(Beginning of MATERIAL SUPPLIED)
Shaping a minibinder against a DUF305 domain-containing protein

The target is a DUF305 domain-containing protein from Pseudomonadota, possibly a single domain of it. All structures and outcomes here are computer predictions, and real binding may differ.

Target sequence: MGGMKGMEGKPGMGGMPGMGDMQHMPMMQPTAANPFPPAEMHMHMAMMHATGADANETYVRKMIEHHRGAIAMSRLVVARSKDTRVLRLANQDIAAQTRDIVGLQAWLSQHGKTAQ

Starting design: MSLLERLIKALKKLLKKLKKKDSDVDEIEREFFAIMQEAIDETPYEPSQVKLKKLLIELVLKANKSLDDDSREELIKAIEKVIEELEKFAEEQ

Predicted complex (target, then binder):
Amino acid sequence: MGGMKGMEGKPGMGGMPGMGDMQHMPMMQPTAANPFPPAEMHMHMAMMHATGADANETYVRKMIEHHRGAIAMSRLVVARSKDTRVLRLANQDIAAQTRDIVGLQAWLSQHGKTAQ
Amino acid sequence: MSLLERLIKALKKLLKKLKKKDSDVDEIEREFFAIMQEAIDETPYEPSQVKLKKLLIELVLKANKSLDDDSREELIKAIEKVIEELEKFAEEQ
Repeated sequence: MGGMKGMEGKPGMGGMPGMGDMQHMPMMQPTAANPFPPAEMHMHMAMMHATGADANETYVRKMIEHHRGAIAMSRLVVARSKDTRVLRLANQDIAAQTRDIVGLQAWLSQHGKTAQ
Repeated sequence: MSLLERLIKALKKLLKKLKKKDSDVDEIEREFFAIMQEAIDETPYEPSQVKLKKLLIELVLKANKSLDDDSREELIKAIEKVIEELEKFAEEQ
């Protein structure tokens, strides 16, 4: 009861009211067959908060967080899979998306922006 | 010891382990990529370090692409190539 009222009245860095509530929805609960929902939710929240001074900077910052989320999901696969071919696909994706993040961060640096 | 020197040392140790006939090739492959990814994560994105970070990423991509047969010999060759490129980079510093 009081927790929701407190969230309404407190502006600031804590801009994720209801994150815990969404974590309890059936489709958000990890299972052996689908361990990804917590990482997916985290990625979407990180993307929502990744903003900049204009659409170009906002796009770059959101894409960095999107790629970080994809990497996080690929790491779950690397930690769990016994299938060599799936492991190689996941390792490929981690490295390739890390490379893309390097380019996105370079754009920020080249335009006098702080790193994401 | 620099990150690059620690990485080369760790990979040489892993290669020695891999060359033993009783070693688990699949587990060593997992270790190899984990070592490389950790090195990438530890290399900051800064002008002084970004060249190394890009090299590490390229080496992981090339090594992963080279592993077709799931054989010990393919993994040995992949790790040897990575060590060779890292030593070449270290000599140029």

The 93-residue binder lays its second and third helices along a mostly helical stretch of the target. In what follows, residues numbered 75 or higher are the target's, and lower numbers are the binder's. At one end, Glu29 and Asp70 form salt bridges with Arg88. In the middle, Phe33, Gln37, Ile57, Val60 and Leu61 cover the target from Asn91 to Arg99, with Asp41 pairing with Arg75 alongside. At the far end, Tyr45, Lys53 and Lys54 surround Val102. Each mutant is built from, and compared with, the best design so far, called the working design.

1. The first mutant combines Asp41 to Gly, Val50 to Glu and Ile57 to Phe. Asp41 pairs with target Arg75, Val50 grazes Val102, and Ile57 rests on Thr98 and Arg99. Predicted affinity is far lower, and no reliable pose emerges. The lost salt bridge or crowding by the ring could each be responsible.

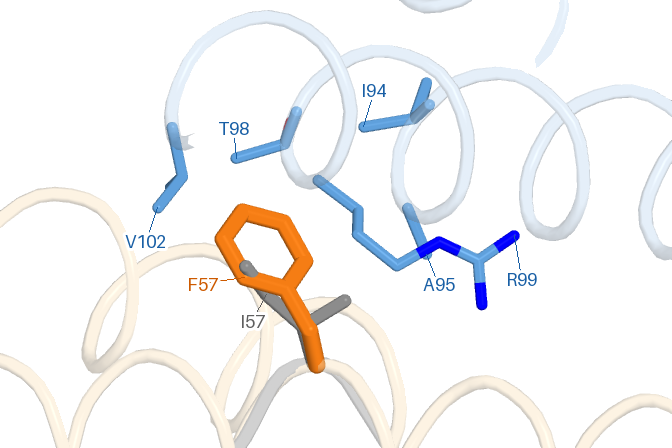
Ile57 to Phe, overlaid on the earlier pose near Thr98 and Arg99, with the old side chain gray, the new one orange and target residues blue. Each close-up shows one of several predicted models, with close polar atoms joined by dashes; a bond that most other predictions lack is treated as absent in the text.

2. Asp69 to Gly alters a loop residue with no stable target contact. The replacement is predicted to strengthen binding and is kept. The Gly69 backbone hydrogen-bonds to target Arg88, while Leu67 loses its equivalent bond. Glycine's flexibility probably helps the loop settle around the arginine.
(End of MATERIAL SUPPLIED)
WORK REQUIRED ->
Every line in the records above with the string "bond" in it should be shown.

RESPONSE TO THE TASK ->
Ile57 to Phe, overlaid on the earlier pose near Thr98 and Arg99, with the old side chain gray, the new one orange and target residues blue. Each close-up shows one of several predicted models, with close polar atoms joined by dashes; a bond that most other predictions lack is treated as absent in the text.
2. Asp69 to Gly alters a loop residue with no stable target contact. The replacement is predicted to strengthen binding and is kept. The Gly69 backbone hydrogen-bonds to target Arg88, while Leu67 loses its equivalent bond. Glycine's flexibility probably helps the loop settle around the arginine.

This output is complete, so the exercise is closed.